Exercise description: Each line below that contains "polar" should be counted. Give only the total.

Stored records:
* * * *

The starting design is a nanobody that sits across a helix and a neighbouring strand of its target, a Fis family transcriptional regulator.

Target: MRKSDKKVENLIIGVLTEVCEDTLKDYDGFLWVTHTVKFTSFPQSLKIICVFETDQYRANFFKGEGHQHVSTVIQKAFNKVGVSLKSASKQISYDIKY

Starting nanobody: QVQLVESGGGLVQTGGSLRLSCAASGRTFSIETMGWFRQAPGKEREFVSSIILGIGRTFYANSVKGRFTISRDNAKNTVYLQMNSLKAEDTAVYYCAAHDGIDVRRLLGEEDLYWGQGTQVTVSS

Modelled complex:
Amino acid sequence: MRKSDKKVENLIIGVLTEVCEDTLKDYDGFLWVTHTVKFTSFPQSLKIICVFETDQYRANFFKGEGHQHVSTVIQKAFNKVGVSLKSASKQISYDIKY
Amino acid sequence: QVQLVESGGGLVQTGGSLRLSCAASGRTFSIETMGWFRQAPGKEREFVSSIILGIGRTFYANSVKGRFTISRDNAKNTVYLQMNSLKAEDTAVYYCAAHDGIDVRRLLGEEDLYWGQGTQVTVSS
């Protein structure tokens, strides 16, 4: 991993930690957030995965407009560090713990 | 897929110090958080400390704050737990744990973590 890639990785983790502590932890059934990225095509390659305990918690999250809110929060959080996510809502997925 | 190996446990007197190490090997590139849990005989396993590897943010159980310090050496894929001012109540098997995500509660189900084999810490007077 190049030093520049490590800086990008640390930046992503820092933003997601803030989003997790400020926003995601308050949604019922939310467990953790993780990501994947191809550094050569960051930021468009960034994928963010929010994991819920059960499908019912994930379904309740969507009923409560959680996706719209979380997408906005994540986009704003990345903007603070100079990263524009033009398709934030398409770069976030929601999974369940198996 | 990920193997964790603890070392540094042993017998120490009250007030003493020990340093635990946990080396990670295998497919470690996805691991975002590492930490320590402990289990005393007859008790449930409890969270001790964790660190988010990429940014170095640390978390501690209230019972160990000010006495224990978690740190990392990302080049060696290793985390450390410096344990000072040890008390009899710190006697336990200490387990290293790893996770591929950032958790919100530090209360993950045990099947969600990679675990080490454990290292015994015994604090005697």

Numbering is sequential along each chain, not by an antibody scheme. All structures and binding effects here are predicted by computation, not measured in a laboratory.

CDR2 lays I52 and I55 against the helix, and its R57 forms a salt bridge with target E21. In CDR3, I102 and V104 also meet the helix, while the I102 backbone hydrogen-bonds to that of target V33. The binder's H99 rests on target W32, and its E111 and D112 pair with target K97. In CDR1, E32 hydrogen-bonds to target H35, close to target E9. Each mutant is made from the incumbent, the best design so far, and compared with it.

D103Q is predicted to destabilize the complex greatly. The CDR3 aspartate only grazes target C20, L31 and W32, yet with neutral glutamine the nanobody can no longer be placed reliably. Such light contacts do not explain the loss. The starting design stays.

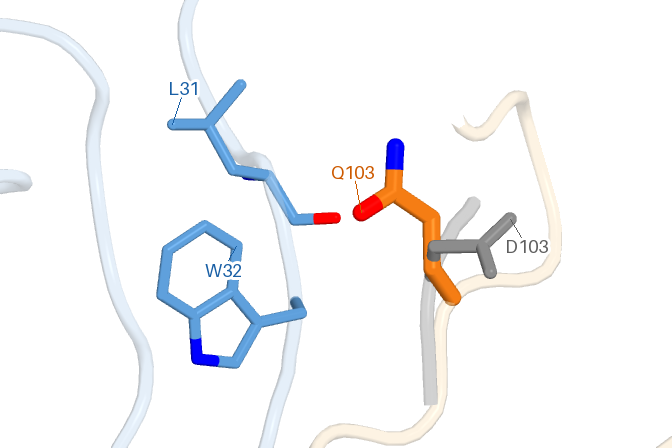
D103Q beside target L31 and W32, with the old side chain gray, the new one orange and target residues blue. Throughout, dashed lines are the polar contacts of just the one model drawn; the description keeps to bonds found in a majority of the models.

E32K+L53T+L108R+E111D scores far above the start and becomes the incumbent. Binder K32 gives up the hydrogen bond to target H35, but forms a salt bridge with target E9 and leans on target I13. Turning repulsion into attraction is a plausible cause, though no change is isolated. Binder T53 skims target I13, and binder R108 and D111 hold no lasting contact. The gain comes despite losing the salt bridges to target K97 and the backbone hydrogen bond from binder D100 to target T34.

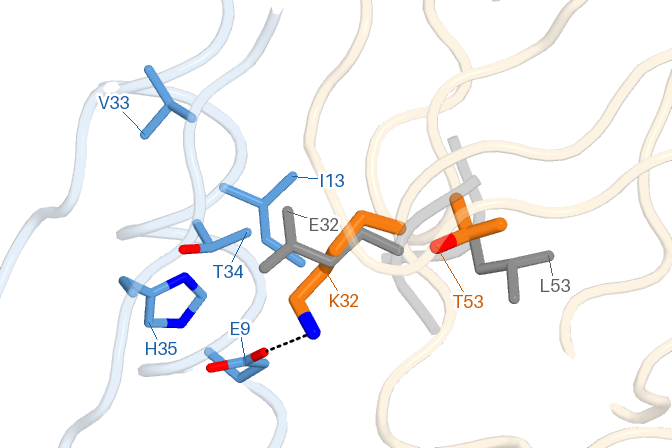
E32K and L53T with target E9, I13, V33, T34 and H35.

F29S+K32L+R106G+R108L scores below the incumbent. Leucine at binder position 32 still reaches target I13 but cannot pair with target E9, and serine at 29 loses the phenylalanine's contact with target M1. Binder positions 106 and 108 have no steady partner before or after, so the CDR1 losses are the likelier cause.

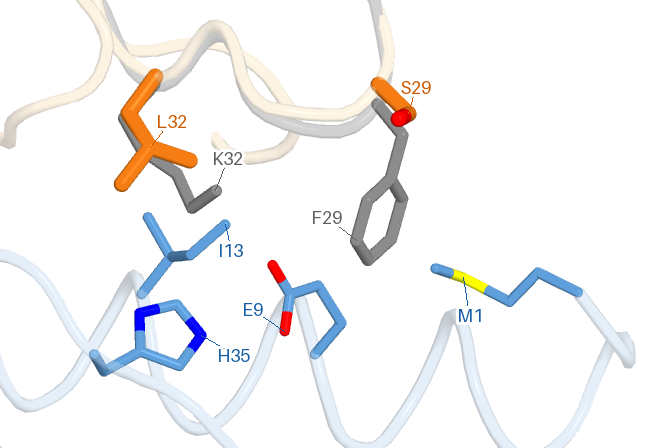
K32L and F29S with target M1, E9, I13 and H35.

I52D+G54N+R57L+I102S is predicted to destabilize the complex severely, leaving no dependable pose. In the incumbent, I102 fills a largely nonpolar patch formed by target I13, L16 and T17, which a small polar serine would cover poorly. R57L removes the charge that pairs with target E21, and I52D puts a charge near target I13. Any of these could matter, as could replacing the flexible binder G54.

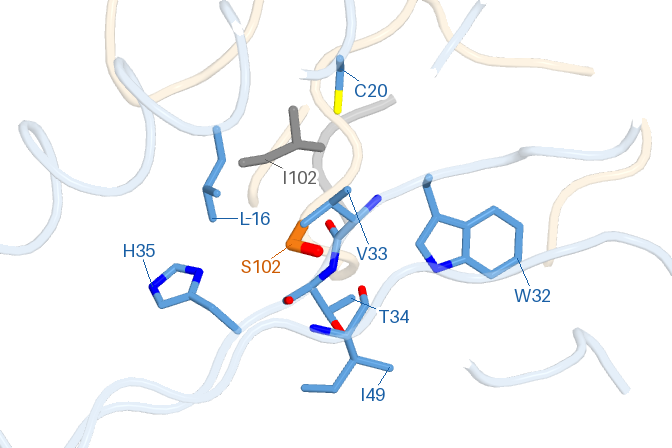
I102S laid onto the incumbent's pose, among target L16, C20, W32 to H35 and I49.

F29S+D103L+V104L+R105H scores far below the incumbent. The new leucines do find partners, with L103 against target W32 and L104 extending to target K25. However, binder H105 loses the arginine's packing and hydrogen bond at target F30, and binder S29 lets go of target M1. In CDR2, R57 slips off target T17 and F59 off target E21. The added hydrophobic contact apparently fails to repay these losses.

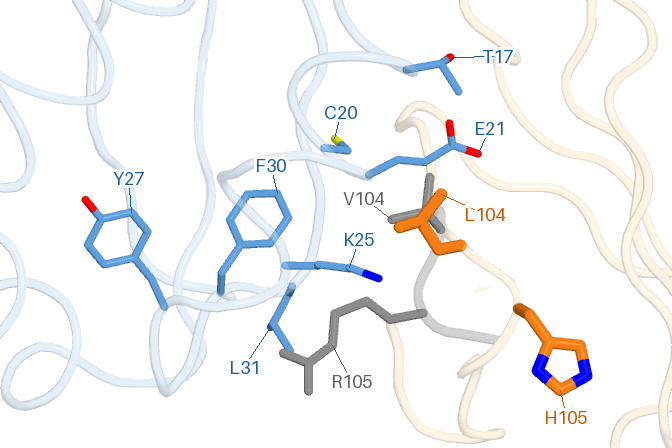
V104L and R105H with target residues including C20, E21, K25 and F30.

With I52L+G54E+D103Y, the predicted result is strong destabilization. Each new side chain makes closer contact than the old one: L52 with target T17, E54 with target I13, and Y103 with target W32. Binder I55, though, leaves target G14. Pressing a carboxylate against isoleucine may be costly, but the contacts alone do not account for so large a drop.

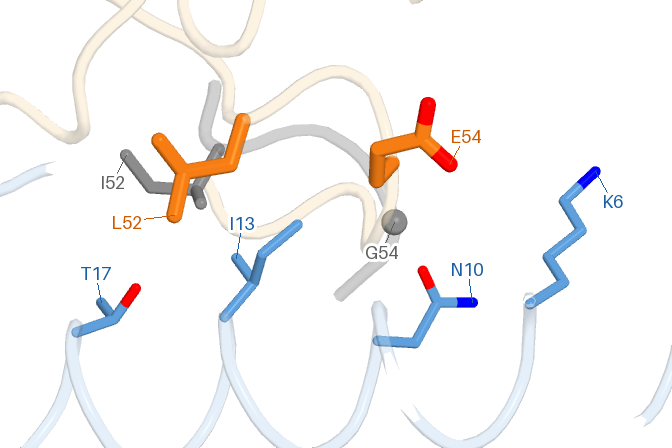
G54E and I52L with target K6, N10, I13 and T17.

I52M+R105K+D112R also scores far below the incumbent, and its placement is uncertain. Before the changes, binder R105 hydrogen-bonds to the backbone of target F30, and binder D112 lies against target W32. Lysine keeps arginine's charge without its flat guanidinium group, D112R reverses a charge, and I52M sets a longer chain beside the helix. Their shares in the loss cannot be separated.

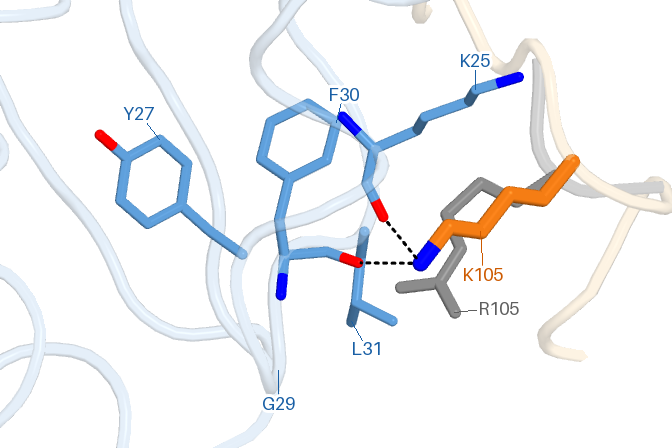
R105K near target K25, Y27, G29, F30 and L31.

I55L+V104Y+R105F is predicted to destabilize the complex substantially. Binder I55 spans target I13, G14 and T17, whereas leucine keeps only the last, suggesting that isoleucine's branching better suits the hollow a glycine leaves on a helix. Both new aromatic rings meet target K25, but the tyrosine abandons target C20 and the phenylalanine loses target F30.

* * * *

Reply: 2